[Dataset entries]
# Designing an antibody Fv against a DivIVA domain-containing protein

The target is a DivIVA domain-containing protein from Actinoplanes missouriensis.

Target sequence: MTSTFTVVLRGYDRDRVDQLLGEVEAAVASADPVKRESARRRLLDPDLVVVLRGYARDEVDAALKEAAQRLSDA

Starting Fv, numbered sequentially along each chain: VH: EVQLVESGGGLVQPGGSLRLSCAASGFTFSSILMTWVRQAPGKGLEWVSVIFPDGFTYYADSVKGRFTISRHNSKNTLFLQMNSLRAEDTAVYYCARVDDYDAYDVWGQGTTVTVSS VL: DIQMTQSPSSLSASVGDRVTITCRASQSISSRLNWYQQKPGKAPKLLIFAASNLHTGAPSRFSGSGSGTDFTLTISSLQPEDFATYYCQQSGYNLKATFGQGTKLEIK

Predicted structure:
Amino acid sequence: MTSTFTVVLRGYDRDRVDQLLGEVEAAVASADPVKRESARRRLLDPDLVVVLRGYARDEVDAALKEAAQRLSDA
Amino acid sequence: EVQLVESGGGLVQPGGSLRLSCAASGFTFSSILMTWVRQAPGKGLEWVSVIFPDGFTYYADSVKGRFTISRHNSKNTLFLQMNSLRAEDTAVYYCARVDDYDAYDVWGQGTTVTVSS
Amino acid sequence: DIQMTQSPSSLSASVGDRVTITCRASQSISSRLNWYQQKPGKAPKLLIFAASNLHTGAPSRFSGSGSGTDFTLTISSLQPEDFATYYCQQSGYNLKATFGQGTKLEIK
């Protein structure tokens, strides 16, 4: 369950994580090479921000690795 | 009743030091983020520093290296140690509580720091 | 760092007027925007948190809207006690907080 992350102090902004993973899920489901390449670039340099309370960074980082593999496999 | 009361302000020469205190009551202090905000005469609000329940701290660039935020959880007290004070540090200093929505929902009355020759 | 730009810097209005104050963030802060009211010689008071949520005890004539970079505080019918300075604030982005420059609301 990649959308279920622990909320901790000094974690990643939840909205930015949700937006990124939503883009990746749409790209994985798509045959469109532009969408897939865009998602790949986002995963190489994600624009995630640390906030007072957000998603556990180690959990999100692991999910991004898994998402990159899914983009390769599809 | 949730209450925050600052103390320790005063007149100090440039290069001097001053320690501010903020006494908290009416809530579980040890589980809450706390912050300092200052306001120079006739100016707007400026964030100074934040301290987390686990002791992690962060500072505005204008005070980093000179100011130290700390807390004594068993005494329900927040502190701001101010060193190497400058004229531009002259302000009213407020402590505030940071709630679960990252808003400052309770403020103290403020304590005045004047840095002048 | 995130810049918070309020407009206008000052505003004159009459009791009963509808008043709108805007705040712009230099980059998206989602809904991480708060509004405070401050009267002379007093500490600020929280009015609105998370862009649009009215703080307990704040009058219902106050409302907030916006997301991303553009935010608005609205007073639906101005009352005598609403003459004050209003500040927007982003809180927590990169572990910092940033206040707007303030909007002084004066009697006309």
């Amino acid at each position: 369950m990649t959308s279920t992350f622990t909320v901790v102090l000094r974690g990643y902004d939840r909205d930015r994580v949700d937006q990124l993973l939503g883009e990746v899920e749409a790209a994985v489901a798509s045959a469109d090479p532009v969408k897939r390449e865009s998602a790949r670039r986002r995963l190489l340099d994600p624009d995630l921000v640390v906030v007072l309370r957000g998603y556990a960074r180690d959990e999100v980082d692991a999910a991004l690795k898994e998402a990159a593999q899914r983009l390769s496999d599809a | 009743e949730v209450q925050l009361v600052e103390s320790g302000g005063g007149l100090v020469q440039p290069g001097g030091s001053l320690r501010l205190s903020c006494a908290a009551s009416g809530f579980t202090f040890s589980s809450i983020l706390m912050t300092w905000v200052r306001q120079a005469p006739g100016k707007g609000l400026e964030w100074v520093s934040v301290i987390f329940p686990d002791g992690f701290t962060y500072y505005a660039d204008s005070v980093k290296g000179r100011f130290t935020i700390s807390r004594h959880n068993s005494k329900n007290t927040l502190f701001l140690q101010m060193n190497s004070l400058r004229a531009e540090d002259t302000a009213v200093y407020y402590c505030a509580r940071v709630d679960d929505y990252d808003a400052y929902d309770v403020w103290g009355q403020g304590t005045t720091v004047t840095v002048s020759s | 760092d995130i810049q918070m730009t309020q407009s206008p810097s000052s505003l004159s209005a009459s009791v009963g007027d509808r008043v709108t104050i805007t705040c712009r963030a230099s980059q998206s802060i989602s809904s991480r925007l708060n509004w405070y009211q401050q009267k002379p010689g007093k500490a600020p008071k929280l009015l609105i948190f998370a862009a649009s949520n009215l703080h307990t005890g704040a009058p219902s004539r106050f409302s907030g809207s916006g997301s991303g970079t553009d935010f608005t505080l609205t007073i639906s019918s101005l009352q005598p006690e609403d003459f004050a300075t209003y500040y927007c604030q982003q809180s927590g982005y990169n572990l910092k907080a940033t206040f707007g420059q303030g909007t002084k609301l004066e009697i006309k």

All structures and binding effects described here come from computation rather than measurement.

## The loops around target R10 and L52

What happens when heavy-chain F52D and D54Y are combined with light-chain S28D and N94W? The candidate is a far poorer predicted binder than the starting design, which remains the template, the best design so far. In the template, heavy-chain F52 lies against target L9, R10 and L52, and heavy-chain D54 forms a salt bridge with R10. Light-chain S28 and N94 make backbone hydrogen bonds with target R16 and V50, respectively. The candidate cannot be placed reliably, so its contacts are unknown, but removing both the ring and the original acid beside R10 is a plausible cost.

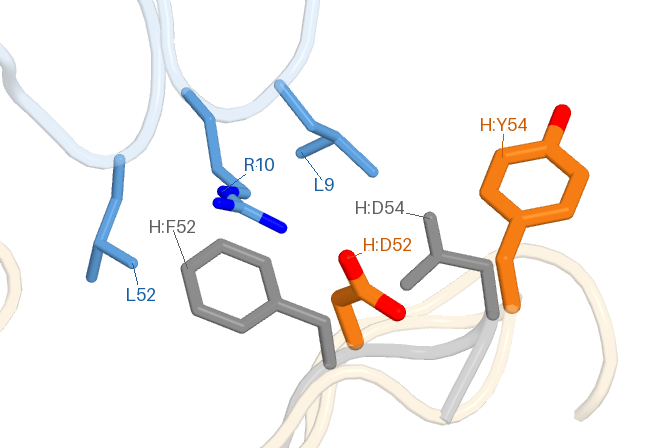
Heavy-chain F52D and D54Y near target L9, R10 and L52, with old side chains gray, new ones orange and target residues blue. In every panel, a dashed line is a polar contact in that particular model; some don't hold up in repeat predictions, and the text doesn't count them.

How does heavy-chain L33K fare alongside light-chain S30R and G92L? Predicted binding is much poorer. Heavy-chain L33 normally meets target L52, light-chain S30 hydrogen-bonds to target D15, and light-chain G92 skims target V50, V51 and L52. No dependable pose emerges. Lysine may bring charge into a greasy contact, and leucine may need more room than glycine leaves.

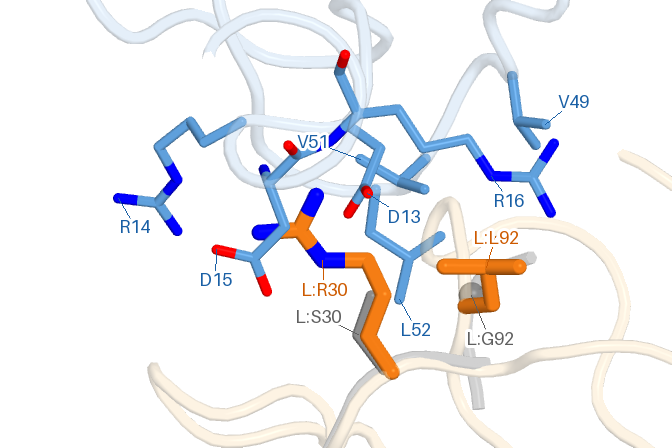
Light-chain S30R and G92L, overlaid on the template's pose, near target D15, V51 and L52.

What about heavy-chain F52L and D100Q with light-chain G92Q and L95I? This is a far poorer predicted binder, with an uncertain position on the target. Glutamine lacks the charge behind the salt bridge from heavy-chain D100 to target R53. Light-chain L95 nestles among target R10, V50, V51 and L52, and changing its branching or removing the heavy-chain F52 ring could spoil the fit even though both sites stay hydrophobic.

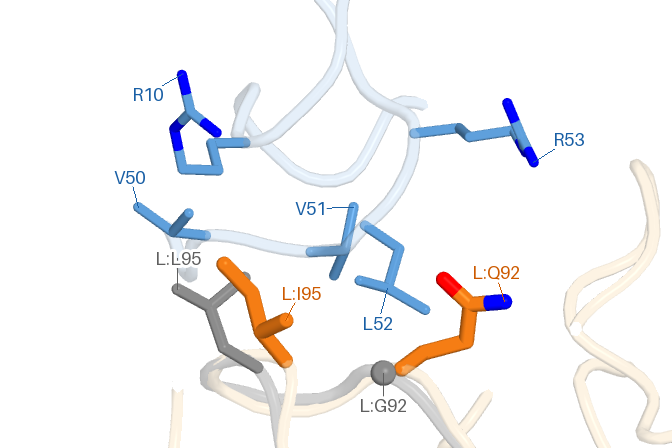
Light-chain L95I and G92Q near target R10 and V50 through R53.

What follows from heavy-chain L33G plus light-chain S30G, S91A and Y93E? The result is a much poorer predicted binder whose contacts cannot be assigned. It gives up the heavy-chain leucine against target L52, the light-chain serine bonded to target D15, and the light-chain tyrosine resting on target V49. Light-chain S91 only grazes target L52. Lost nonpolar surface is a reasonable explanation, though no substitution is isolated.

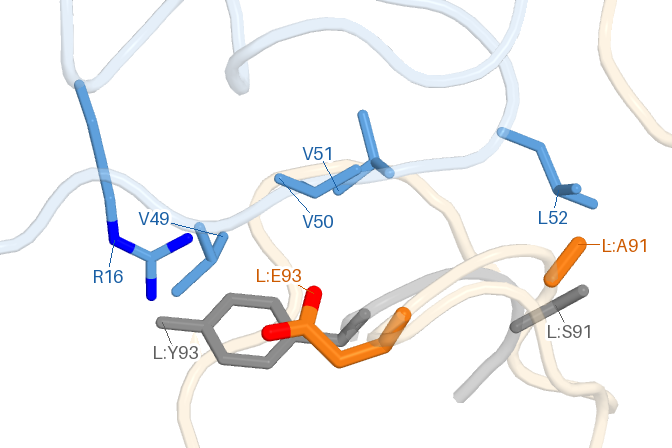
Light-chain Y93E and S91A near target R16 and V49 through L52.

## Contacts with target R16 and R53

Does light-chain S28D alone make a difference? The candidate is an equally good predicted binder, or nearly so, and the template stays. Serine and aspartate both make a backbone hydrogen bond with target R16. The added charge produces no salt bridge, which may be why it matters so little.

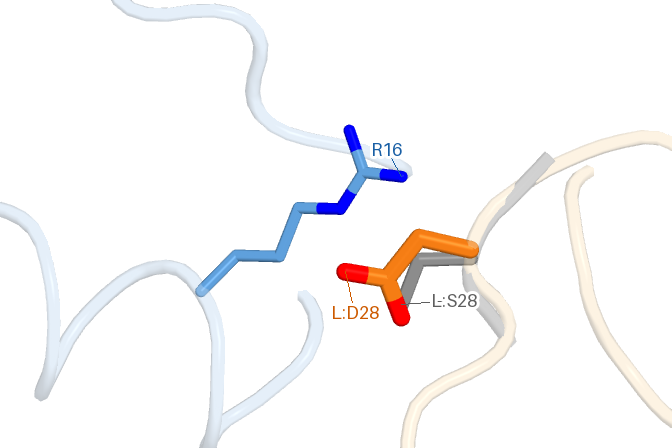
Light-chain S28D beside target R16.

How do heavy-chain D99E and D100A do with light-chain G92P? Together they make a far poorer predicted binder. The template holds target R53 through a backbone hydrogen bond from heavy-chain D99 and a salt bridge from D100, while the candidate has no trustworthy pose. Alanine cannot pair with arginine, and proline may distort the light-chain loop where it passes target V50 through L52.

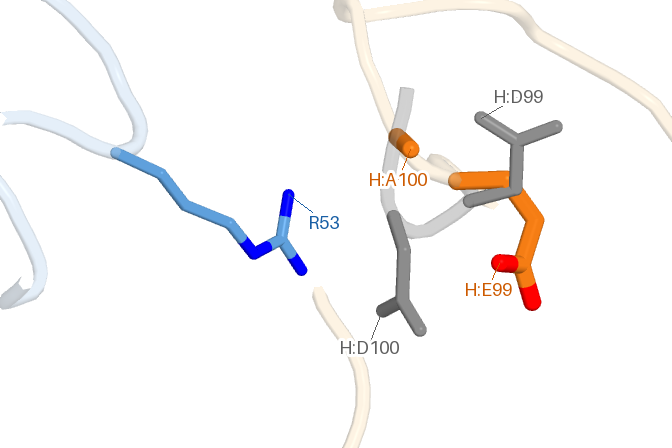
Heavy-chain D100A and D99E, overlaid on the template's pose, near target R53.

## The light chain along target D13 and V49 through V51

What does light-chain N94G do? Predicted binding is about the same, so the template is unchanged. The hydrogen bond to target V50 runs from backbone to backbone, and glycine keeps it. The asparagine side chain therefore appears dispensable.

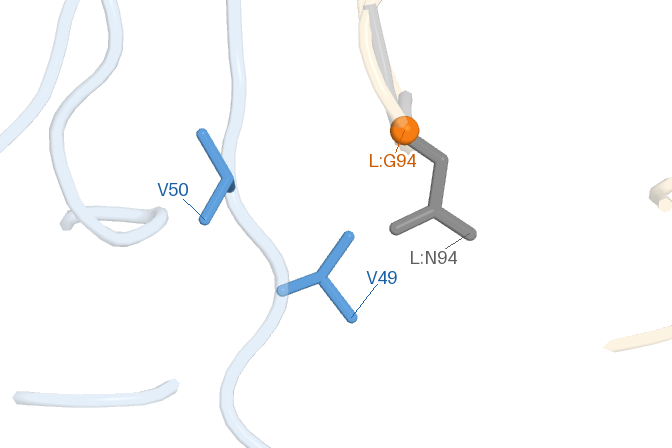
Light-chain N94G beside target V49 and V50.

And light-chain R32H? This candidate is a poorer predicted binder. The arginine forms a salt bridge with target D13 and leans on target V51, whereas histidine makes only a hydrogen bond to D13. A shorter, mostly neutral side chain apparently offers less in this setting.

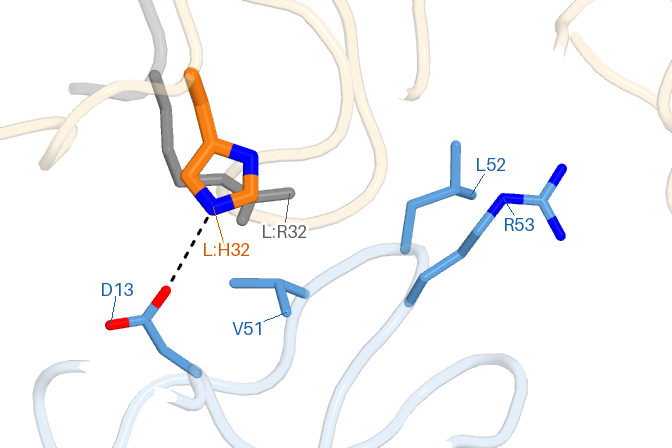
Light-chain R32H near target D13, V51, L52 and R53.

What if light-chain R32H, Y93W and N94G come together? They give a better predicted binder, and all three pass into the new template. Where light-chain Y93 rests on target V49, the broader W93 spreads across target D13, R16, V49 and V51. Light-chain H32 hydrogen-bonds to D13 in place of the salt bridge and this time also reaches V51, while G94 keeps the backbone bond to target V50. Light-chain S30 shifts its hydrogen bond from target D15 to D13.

§ **Problem to work on**: Print nothing but the lines above starting with the line that contains "## The loops around target R10 and L52" and going on through the line that contains "Light-chain L95I and". Leave out the pictures.

§ **Answer box**:
## The loops around target R10 and L52

What happens when heavy-chain F52D and D54Y are combined with light-chain S28D and N94W? The candidate is a far poorer predicted binder than the starting design, which remains the template, the best design so far. In the template, heavy-chain F52 lies against target L9, R10 and L52, and heavy-chain D54 forms a salt bridge with R10. Light-chain S28 and N94 make backbone hydrogen bonds with target R16 and V50, respectively. The candidate cannot be placed reliably, so its contacts are unknown, but removing both the ring and the original acid beside R10 is a plausible cost.

Heavy-chain F52D and D54Y near target L9, R10 and L52, with old side chains gray, new ones orange and target residues blue. In every panel, a dashed line is a polar contact in that particular model; some don't hold up in repeat predictions, and the text doesn't count them.

How does heavy-chain L33K fare alongside light-chain S30R and G92L? Predicted binding is much poorer. Heavy-chain L33 normally meets target L52, light-chain S30 hydrogen-bonds to target D15, and light-chain G92 skims target V50, V51 and L52. No dependable pose emerges. Lysine may bring charge into a greasy contact, and leucine may need more room than glycine leaves.

Light-chain S30R and G92L, overlaid on the template's pose, near target D15, V51 and L52.

What about heavy-chain F52L and D100Q with light-chain G92Q and L95I? This is a far poorer predicted binder, with an uncertain position on the target. Glutamine lacks the charge behind the salt bridge from heavy-chain D100 to target R53. Light-chain L95 nestles among target R10, V50, V51 and L52, and changing its branching or removing the heavy-chain F52 ring could spoil the fit even though both sites stay hydrophobic.

Light-chain L95I and G92Q near target R10 and V50 through R53.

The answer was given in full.